Staphylococcus virus G1

Virus classification
- (unranked): Virus
- Realm: Duplodnaviria
- Kingdom: Heunggongvirae
- Phylum: Uroviricota
- Class: Caudoviricetes
- Family: Herelleviridae
- Genus: Kayvirus
- Species: Kayvirus G1

= Staphylococcus virus G1 =

Species of virus

Staphylococcus virus G1 is a virus of the family Herelleviridae, genus Kayvirus.

As a member of the group I of the Baltimore classification, Staphylococcus virus G1 is a dsDNA virus. All the family Herelleviridae members share a nonenveloped morphology consisting of a head and a tail separated by a neck. Its genome is linear. The propagation of the virions includes the attaching to a host cell (a bacterium, as Staphylococcus virus G1 is a bacteriophage) and the injection of the double stranded DNA; the host transcribes and translates it to manufacture new particles. To replicate its genetic content requires host cell DNA polymerases and, hence, the process is highly dependent on the cell cycle.
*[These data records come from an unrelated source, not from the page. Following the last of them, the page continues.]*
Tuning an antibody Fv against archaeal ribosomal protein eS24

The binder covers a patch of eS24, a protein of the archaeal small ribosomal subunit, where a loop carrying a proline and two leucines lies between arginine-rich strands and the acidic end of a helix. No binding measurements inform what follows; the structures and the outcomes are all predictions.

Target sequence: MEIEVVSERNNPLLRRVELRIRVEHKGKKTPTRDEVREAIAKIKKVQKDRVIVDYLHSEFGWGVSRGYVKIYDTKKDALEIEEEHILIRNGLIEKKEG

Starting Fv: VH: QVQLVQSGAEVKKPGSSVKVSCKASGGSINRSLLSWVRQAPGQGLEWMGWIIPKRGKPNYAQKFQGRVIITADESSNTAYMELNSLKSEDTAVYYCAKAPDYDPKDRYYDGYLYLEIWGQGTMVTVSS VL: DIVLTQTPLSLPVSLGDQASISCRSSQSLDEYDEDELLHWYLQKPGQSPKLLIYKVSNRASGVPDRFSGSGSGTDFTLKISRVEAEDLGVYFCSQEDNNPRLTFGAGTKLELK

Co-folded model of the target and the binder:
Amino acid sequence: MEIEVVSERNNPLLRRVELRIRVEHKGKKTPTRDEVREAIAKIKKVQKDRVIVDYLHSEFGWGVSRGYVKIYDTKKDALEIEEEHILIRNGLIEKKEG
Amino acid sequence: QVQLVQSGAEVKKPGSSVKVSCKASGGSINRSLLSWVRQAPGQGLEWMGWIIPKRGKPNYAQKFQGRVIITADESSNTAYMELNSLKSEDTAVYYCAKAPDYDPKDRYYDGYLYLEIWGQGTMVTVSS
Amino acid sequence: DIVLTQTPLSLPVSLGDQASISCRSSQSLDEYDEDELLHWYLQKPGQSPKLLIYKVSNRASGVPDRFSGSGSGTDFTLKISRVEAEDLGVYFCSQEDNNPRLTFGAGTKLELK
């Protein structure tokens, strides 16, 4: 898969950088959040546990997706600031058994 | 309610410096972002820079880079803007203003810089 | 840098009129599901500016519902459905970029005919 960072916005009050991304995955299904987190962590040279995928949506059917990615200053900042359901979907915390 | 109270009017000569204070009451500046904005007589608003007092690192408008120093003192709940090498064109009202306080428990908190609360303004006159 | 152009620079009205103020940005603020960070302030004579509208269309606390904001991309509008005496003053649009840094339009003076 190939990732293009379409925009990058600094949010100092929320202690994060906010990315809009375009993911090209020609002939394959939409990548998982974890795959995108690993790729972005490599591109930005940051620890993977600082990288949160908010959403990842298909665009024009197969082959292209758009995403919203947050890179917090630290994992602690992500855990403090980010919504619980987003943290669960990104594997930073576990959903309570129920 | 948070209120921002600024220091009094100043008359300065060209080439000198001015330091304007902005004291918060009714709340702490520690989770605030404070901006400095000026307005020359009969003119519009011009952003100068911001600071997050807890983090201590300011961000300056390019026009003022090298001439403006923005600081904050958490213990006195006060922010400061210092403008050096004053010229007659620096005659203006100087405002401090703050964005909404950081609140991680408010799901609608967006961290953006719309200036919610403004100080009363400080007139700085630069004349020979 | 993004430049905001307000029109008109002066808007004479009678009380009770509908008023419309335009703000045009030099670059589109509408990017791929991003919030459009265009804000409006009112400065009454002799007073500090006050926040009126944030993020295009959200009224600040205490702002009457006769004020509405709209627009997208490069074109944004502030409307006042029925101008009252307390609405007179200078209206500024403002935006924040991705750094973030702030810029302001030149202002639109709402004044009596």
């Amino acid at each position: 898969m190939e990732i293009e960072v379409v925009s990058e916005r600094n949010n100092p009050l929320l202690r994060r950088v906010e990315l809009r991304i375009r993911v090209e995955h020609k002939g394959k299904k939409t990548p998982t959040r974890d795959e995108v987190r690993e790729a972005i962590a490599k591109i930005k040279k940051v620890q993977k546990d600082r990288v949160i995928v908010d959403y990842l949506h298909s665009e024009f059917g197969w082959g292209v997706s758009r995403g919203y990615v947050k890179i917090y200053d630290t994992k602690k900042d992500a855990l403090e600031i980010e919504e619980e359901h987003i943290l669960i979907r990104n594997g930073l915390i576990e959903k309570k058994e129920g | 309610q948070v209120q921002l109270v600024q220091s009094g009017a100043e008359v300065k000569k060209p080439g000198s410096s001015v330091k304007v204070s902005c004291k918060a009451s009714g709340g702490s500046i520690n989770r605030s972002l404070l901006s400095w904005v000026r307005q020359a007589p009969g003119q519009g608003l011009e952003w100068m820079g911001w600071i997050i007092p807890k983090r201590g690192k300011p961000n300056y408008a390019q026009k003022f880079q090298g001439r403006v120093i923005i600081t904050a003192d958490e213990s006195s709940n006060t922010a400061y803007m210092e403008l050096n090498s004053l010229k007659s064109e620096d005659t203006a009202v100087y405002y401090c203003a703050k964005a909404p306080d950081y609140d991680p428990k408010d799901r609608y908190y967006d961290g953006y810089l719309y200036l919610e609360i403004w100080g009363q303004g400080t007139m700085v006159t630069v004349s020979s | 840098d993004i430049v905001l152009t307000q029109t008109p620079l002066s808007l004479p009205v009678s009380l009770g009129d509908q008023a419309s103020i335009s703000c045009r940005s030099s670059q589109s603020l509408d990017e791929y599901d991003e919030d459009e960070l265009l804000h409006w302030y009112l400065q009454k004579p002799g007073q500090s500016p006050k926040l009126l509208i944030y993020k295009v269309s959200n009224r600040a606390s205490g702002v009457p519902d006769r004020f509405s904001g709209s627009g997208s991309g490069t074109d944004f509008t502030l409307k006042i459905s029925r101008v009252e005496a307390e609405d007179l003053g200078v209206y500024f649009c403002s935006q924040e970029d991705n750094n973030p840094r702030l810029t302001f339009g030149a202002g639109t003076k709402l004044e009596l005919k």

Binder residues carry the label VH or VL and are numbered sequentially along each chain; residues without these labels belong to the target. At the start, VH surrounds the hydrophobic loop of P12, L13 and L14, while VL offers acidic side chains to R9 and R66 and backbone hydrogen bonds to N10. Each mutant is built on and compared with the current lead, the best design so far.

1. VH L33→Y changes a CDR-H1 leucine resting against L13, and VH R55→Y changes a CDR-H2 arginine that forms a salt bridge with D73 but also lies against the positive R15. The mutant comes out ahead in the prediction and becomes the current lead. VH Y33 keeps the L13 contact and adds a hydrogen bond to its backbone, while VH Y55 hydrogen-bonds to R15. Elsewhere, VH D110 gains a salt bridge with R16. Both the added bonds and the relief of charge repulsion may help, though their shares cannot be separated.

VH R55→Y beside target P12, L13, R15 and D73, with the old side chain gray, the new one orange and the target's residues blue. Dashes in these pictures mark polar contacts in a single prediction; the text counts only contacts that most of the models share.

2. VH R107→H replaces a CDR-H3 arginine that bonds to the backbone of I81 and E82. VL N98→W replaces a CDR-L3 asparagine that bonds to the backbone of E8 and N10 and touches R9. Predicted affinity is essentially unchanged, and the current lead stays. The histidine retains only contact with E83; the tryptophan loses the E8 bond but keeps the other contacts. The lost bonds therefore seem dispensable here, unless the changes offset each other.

The Gp67 protein of G1 has been found to interact with its host's RNA polymerase though an interaction with a sigma factor.

The phage contains a genome of 138,715 base pairs with a 30.4% of GC content and 214 predicted genes; this means that the 88.5% of the DNA is coding open reading frames, and therefore the gene density (the number of genes per kilobase) is 1.54.